The trends become even more interesting when we look at the individual bid areas in each region. Chart 5 shows the demand and supply of 12 bid areas in the five regions. We can observe straightaway that apart from the northeastern region, all other regions have diversity in demand and supply amongst different areas. Starting with the southern region, which had the highest demand bids in all time blocks, 98% came from area S1 i.e., Karnataka, Andhra Pradesh and Telangana primarily. The other two bid areas hardly placed any demand bids, let alone got cleared. On the other hand, 72% of the supply bids came from S2, which is Tamil Nadu and Pondicherry.
In the western region, W2 i.e., Maharashtra, Gujarat, and North Goa, dominated the demand with an almost 90% share. From the supply side, W1 & W3, i.e. Madhya Pradesh and Chhattisgarh respectively, which have low-cost solar as well as thermal plants closer to coal mines, placed 70% of supply bids. Similarly, we see N2 and N1 dominating the demand and supply respectively, while N3 i.e., the state of Punjab, has almost negligible participation in the month of June. In the eastern region, E1, which includes the states of West Bengal, Sikkim and Bihar and Jharkhand, had 85% of the demand bids; one of the reasons could be simply because E2 only consists of Odisha. However, E2 alone contributed to almost 50% of the supply. Although not equal, the share of demand and supply from the two areas in the northeastern region is consistent on average.
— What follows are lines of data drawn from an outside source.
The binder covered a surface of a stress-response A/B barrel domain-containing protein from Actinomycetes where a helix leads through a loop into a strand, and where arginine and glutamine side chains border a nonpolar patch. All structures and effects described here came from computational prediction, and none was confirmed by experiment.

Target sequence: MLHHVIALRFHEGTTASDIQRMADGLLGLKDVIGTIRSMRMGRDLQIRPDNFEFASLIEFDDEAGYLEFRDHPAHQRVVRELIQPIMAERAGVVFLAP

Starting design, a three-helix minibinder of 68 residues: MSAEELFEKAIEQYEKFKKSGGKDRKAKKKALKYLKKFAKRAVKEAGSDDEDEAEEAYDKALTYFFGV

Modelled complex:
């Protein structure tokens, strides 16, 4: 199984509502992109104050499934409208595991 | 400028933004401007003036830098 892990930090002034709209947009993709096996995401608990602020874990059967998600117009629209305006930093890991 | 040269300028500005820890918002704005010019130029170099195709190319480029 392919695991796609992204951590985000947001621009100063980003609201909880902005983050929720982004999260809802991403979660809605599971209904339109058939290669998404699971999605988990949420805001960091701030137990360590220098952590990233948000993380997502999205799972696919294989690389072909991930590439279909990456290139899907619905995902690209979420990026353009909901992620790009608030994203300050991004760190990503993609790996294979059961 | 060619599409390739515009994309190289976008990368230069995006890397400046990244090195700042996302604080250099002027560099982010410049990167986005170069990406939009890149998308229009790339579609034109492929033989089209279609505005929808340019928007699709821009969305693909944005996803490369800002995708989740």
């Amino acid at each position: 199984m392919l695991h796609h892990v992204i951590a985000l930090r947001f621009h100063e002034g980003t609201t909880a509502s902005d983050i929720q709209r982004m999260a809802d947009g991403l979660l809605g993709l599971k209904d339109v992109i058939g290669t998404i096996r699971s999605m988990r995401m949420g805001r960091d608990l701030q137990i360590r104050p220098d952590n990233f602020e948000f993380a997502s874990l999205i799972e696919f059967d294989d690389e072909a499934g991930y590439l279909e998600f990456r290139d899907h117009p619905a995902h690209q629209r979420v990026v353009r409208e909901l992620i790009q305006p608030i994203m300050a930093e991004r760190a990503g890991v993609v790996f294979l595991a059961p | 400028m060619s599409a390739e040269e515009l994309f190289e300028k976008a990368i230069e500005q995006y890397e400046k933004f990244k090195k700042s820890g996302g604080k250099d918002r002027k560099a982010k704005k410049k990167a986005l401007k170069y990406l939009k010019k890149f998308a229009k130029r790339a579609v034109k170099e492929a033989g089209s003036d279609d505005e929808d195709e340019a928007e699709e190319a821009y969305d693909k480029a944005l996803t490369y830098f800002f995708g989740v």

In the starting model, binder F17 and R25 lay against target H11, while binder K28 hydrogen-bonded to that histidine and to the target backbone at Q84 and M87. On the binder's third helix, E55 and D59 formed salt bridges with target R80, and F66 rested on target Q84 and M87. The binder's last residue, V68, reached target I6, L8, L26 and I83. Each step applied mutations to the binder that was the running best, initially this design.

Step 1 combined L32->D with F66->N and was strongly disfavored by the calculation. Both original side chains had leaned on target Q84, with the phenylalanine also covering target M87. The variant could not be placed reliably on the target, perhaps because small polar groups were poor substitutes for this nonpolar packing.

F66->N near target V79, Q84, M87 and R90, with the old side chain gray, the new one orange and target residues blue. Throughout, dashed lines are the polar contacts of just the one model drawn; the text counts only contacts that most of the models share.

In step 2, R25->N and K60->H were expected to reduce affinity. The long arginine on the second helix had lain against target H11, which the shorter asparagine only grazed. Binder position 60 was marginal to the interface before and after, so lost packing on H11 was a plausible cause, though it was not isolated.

This visibility is a direct result of a common marketplace, which allows everyone to transact in the most economically efficient manner while providing the system operator more control over the resources post gate closure. It would not be possible for buyers and sellers to have so much information in real-time without such a platform. The benefits of regional diversity were also experienced in the security constrained economic dispatch (SCED) pilot; however, the RTM goes a step beyond and puts a fair value on the power transacted.
Lastly, Chart 6 compares the average diurnal RTM and Day Ahead Market (DAM) prices in IEX. The trend of both of these prices is similar, with RTM prices lower than DAM in most of the time blocks on average. In the long run, as the market matures, the arbitrage between the DAM and RTM should reduce and therefore the volume of the RTM should grow to the extent that it is cheaper to procure power from the RTM than schedule day-ahead. Although, more than 90% of all wholesale market transactions take place bilaterally, we are witnessing distribution companies revamp their power procurement strategies and optimize between buying from their own portfolio of contracted generators and from the power exchanges. This would increase the buy-side liquidity in both the markets and create strong price signals for others as well.
These high-level observations help us, to some extent, understand the diversity of participation and how buyers and sellers in different areas can take advantage of different scenarios. The intent of this article is to highlight some of my observations based on the price‑volume data alone. The market has only been running for a little over a month and, therefore, there’s a long way to go and a lot more data to be analyzed. A few interesting questions to explore would be the impact of the RTM on renewable energy curtailments and whether distribution companies are able to sell excess generation in the market instead of ramping power plants. Are we observing reduced dependency on deviation settlement mechanism after the launch of the RTM? Has the RTM benefitted merchant generators in any way? How would RTM affect the role and potential of SCED optimization? I’m sure we will come up with many more questions and insights as the market matures. I look forward to hearing from the multiple stakeholders in the power sector community to better understand the explicit as well as implicit impacts that we experience from these wholesale market reforms.